I do not accept these submissions. The general rule is no more than that. The court obviously has power to depart from it if the justice of the case requires this to be done. Where the trial Judge in the exercise of the broad discretion which he has as to costs makes an order which he considers meets the justice of the case, this court should seldom interfere with it. I would be content to dismiss the appeal on this basis alone, but in deference to Mr. Milligan's arguments I will deal with them shortly.
Lloyds had no personal interest in the deposit they were holding. If the Regulation was valid and of permanent effect, they could safely pay it to Shanning. Whilst there was any doubt about it they could not. Rasheed raised that doubt and therefore, as the Judge said, the real dispute was between Shanning and Rasheed, as Shanning's original claim recognised. Lloyds could not inter-plead because it did not face a money claim from Rasheed, but I think it was in a similar position in which case the inter-pleading party does not have to pay either claimant's costs. This is not therefore the paradigm case where the defendant has a personal interest in the outcome of his defence to a claim, but one in effect of a party facing competing claims to a sum of money which he is holding to which he has no claim of his own. I think he was entitled to take into account as a matter of history that Lloyds became involved in the
transaction at Shanning's request and in circumstances where Shanning agreed to indemnify it against all the consequences of their doing so. The order for costs which the Judge made was not of course a breach of the Regulation; he was not requiring Shanning to pay Lloyds' costs.

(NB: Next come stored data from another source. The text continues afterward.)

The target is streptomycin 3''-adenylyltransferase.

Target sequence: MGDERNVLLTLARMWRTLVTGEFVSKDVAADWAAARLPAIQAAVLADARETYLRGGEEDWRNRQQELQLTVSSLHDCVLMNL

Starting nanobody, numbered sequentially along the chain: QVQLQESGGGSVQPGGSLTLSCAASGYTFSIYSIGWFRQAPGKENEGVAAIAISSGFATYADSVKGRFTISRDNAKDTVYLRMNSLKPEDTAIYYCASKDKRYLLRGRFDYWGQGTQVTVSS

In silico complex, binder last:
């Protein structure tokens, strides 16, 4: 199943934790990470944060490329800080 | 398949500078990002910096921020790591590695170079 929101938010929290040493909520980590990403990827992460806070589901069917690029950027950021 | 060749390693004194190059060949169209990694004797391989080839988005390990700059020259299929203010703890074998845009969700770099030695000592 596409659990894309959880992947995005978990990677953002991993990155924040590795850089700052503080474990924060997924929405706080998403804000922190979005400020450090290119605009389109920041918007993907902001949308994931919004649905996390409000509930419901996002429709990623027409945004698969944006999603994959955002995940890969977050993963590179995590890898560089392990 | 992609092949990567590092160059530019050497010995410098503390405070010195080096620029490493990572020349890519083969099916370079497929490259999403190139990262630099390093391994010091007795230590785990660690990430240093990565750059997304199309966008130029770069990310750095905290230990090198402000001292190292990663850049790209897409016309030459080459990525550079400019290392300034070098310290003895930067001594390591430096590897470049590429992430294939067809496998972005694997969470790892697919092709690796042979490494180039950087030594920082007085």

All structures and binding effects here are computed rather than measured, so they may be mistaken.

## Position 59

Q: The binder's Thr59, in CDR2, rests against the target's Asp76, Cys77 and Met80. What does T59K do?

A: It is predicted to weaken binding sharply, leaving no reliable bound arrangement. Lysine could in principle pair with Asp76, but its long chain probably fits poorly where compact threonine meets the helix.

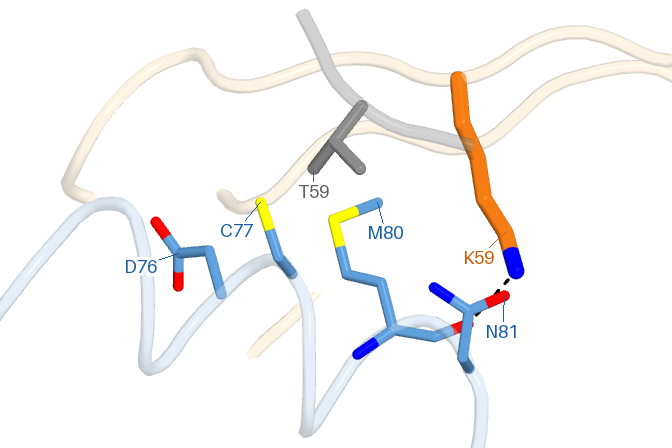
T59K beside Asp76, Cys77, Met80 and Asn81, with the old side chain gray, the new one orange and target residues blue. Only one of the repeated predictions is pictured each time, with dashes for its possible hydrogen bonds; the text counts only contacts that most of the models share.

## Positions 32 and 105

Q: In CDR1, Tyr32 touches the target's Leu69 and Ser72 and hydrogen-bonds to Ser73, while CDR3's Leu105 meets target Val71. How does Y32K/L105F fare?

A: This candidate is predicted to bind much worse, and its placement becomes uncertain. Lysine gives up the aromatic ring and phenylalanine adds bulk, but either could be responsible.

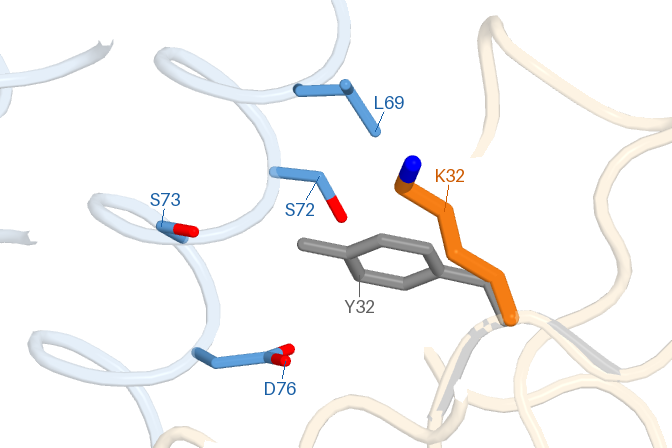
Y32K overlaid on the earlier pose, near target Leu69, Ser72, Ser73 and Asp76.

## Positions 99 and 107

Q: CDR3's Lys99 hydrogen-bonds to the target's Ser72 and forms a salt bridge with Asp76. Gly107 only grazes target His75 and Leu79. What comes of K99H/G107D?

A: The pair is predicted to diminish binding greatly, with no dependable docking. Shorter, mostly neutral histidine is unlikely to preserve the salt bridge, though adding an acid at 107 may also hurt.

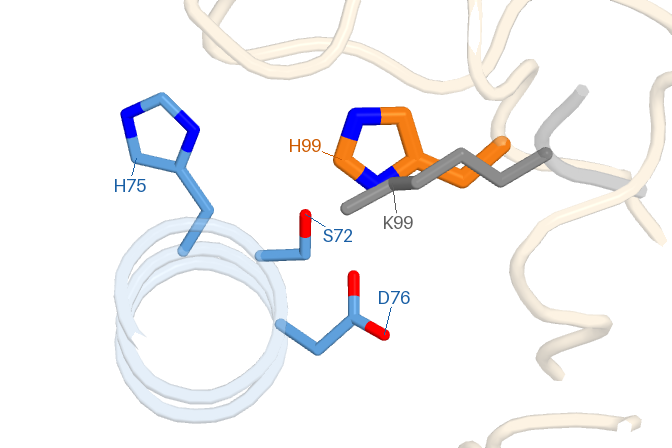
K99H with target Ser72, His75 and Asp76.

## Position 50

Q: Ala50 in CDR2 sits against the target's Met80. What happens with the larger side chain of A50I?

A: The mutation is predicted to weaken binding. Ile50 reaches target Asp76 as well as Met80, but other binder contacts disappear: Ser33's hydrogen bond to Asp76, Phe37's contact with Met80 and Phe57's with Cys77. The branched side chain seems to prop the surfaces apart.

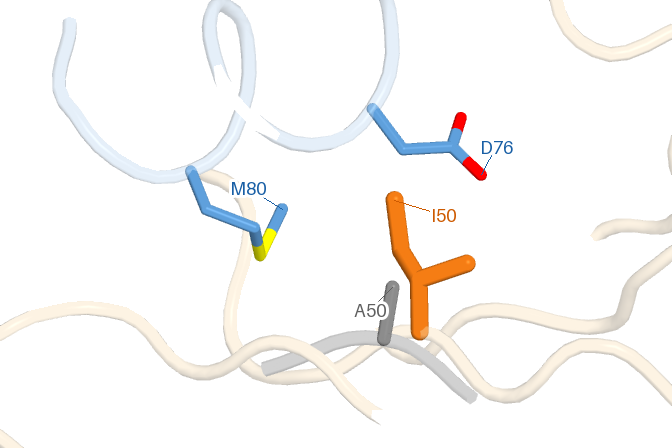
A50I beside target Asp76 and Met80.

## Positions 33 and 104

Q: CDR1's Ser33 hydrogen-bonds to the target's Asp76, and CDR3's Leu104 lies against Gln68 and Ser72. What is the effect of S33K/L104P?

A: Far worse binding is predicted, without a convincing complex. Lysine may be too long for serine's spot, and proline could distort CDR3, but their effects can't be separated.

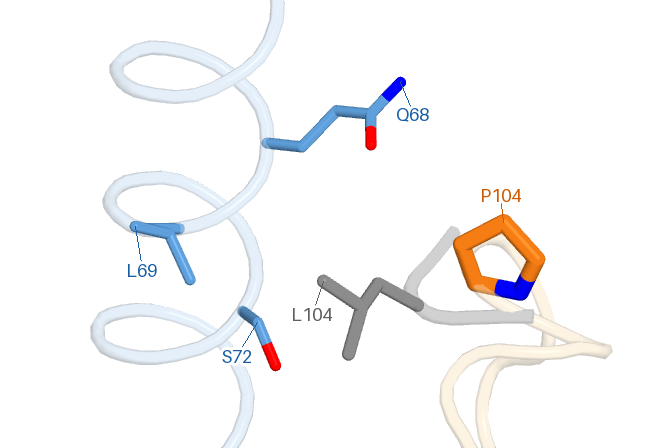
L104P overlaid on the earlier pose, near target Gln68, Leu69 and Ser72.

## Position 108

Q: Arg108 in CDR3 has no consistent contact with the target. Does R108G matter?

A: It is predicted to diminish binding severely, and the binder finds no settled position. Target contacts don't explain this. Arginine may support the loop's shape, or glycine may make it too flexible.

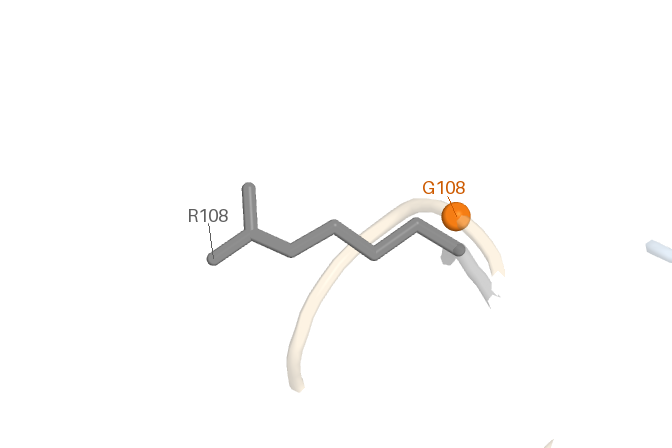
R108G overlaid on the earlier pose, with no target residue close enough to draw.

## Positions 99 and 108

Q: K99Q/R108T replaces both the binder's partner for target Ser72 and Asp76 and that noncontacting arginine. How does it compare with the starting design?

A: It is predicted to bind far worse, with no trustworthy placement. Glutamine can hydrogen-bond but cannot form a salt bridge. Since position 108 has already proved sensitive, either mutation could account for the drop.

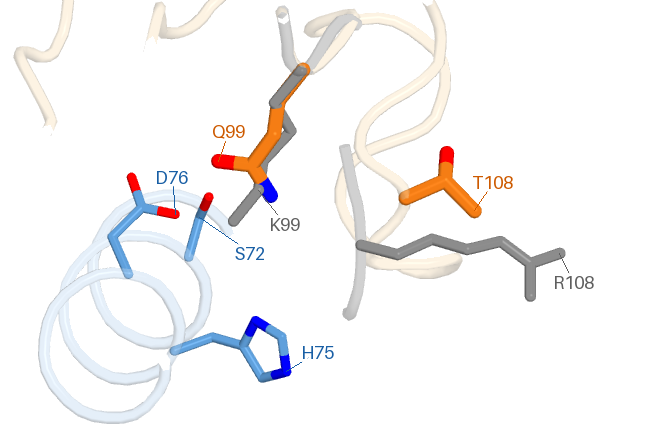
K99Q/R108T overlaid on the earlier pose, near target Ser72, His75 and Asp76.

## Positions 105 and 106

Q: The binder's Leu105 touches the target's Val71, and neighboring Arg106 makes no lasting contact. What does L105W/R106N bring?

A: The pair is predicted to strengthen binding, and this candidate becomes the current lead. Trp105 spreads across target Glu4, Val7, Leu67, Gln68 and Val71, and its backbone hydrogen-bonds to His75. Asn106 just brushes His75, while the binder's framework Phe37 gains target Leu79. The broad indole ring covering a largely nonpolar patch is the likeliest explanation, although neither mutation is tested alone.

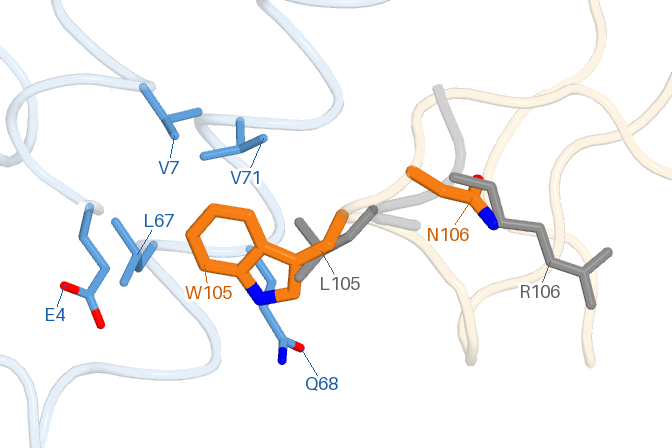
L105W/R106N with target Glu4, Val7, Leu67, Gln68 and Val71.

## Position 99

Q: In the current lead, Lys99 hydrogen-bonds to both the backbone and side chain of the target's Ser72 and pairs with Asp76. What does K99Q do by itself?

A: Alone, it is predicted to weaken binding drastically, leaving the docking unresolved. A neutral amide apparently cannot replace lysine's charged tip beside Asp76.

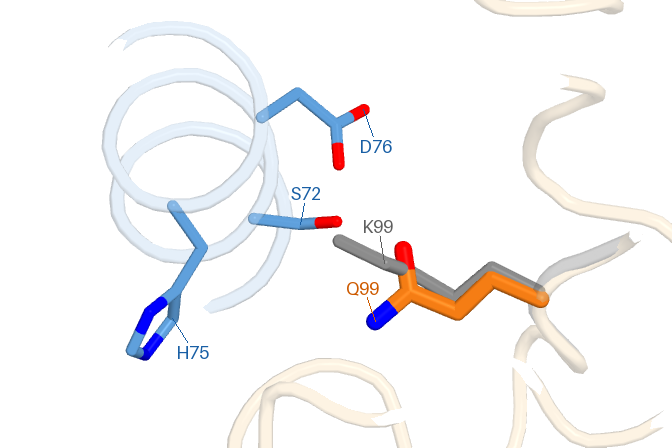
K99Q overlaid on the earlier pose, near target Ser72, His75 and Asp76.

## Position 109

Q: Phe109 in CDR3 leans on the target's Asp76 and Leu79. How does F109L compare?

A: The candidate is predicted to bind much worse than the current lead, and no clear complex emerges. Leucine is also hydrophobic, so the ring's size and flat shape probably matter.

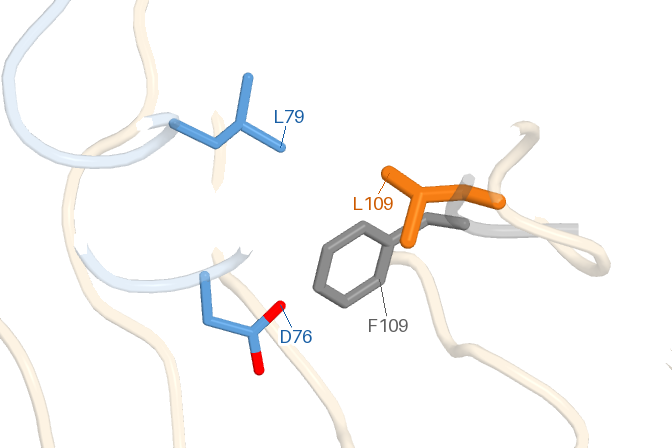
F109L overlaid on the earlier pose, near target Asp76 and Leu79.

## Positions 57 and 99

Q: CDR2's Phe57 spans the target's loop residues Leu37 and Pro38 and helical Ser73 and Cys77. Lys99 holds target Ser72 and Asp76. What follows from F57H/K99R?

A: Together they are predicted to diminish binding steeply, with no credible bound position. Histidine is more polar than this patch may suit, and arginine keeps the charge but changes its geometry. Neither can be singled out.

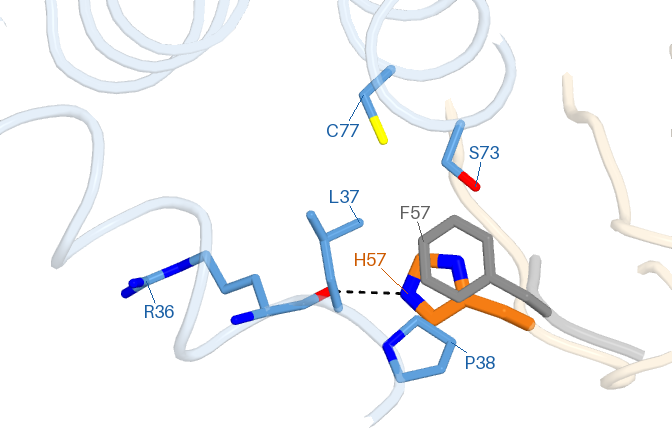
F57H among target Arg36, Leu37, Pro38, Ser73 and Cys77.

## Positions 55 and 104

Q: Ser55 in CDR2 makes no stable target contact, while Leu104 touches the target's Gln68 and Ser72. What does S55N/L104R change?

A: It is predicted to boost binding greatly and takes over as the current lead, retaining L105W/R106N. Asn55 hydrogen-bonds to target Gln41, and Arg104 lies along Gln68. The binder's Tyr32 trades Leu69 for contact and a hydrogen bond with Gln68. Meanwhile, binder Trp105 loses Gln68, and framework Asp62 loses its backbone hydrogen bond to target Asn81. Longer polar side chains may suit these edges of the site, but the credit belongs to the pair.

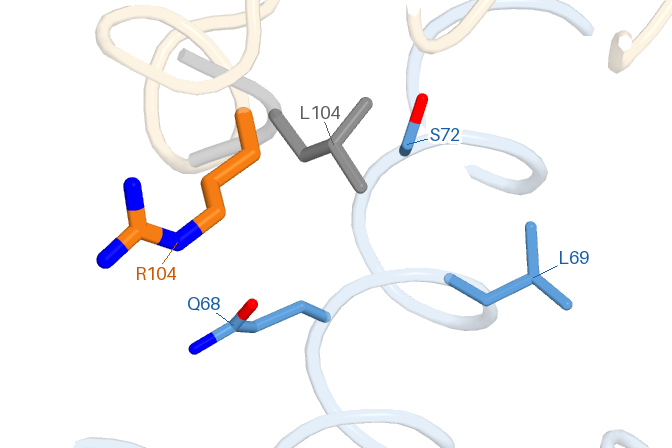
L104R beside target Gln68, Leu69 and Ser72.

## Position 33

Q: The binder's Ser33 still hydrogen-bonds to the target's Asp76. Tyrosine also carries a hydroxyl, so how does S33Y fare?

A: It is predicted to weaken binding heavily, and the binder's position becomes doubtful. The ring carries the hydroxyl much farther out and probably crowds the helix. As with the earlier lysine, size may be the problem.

For these reasons I would dismiss the costs appeal.
LORD JUSTICE JUDGE:
I agree.
LORD JUSTICE SIMON BROWN:
I also agree.
Order: Rasheed's appeal dismissed with costs;
Shanning's appeal dismissed with cost; Lloyd's appeal against shanning dismissed with costs; permission to appeal to House of Lords refused; stay pending determination of petition to the House of Lords; Counsel to draft a minute order.